### PROVIDED INFORMATION
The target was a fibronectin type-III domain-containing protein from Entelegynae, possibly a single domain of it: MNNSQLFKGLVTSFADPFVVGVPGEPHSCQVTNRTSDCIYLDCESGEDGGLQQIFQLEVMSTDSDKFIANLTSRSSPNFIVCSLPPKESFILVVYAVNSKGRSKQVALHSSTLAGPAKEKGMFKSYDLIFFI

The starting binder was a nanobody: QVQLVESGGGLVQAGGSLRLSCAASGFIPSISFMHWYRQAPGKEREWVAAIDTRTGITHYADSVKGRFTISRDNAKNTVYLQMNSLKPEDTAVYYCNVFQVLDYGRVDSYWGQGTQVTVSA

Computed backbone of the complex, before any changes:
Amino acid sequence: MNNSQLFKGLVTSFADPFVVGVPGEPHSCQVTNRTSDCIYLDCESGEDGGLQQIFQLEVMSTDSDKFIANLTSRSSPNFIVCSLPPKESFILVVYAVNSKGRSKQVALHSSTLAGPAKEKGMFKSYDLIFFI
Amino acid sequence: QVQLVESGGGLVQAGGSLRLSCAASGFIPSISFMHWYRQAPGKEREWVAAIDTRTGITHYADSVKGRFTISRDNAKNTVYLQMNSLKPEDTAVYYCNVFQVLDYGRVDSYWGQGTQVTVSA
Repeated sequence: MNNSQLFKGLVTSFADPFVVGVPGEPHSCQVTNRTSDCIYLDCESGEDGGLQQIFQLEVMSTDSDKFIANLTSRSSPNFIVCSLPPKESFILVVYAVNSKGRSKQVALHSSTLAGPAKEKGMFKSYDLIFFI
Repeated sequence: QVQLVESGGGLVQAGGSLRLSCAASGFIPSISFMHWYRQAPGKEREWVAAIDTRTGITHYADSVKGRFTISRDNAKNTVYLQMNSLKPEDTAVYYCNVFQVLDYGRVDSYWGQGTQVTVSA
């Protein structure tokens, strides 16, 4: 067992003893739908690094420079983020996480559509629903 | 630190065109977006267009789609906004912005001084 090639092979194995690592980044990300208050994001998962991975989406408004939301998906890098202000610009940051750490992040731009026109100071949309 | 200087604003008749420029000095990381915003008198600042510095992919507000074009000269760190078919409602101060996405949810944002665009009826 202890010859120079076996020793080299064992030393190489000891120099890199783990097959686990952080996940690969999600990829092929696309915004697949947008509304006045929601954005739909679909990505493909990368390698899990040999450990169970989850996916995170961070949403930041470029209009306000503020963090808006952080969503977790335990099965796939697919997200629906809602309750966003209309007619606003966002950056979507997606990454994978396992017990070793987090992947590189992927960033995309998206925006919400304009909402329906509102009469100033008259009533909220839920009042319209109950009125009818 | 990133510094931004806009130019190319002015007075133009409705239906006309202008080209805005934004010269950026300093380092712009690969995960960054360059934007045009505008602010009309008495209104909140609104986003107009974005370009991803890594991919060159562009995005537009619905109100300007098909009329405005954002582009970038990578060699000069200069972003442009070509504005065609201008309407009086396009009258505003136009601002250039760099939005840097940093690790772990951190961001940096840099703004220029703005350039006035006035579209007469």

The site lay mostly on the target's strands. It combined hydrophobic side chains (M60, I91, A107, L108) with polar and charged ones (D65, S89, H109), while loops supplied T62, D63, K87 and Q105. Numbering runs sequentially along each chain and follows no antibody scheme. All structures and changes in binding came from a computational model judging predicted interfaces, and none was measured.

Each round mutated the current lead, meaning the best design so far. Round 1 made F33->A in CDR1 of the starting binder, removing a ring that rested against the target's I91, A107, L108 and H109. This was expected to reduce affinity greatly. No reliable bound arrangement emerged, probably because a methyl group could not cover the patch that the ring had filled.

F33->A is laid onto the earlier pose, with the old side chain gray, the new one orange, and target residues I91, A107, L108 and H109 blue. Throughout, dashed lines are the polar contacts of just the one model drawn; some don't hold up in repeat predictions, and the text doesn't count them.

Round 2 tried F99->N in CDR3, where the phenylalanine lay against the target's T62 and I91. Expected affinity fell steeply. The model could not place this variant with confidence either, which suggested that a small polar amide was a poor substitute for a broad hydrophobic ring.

### TASK INSTRUCTIONS
Set every line of the data down again, word for word.

### RESPONSE BELOW
The target was a fibronectin type-III domain-containing protein from Entelegynae, possibly a single domain of it: MNNSQLFKGLVTSFADPFVVGVPGEPHSCQVTNRTSDCIYLDCESGEDGGLQQIFQLEVMSTDSDKFIANLTSRSSPNFIVCSLPPKESFILVVYAVNSKGRSKQVALHSSTLAGPAKEKGMFKSYDLIFFI

The starting binder was a nanobody: QVQLVESGGGLVQAGGSLRLSCAASGFIPSISFMHWYRQAPGKEREWVAAIDTRTGITHYADSVKGRFTISRDNAKNTVYLQMNSLKPEDTAVYYCNVFQVLDYGRVDSYWGQGTQVTVSA

Computed backbone of the complex, before any changes:
Amino acid sequence: MNNSQLFKGLVTSFADPFVVGVPGEPHSCQVTNRTSDCIYLDCESGEDGGLQQIFQLEVMSTDSDKFIANLTSRSSPNFIVCSLPPKESFILVVYAVNSKGRSKQVALHSSTLAGPAKEKGMFKSYDLIFFI
Amino acid sequence: QVQLVESGGGLVQAGGSLRLSCAASGFIPSISFMHWYRQAPGKEREWVAAIDTRTGITHYADSVKGRFTISRDNAKNTVYLQMNSLKPEDTAVYYCNVFQVLDYGRVDSYWGQGTQVTVSA
Repeated sequence: MNNSQLFKGLVTSFADPFVVGVPGEPHSCQVTNRTSDCIYLDCESGEDGGLQQIFQLEVMSTDSDKFIANLTSRSSPNFIVCSLPPKESFILVVYAVNSKGRSKQVALHSSTLAGPAKEKGMFKSYDLIFFI
Repeated sequence: QVQLVESGGGLVQAGGSLRLSCAASGFIPSISFMHWYRQAPGKEREWVAAIDTRTGITHYADSVKGRFTISRDNAKNTVYLQMNSLKPEDTAVYYCNVFQVLDYGRVDSYWGQGTQVTVSA
């Protein structure tokens, strides 16, 4: 067992003893739908690094420079983020996480559509629903 | 630190065109977006267009789609906004912005001084 090639092979194995690592980044990300208050994001998962991975989406408004939301998906890098202000610009940051750490992040731009026109100071949309 | 200087604003008749420029000095990381915003008198600042510095992919507000074009000269760190078919409602101060996405949810944002665009009826 202890010859120079076996020793080299064992030393190489000891120099890199783990097959686990952080996940690969999600990829092929696309915004697949947008509304006045929601954005739909679909990505493909990368390698899990040999450990169970989850996916995170961070949403930041470029209009306000503020963090808006952080969503977790335990099965796939697919997200629906809602309750966003209309007619606003966002950056979507997606990454994978396992017990070793987090992947590189992927960033995309998206925006919400304009909402329906509102009469100033008259009533909220839920009042319209109950009125009818 | 990133510094931004806009130019190319002015007075133009409705239906006309202008080209805005934004010269950026300093380092712009690969995960960054360059934007045009505008602010009309008495209104909140609104986003107009974005370009991803890594991919060159562009995005537009619905109100300007098909009329405005954002582009970038990578060699000069200069972003442009070509504005065609201008309407009086396009009258505003136009601002250039760099939005840097940093690790772990951190961001940096840099703004220029703005350039006035006035579209007469």

The site lay mostly on the target's strands. It combined hydrophobic side chains (M60, I91, A107, L108) with polar and charged ones (D65, S89, H109), while loops supplied T62, D63, K87 and Q105. Numbering runs sequentially along each chain and follows no antibody scheme. All structures and changes in binding came from a computational model judging predicted interfaces, and none was measured.

Each round mutated the current lead, meaning the best design so far. Round 1 made F33->A in CDR1 of the starting binder, removing a ring that rested against the target's I91, A107, L108 and H109. This was expected to reduce affinity greatly. No reliable bound arrangement emerged, probably because a methyl group could not cover the patch that the ring had filled.

F33->A is laid onto the earlier pose, with the old side chain gray, the new one orange, and target residues I91, A107, L108 and H109 blue. Throughout, dashed lines are the polar contacts of just the one model drawn; some don't hold up in repeat predictions, and the text doesn't count them.

Round 2 tried F99->N in CDR3, where the phenylalanine lay against the target's T62 and I91. Expected affinity fell steeply. The model could not place this variant with confidence either, which suggested that a small polar amide was a poor substitute for a broad hydrophobic ring.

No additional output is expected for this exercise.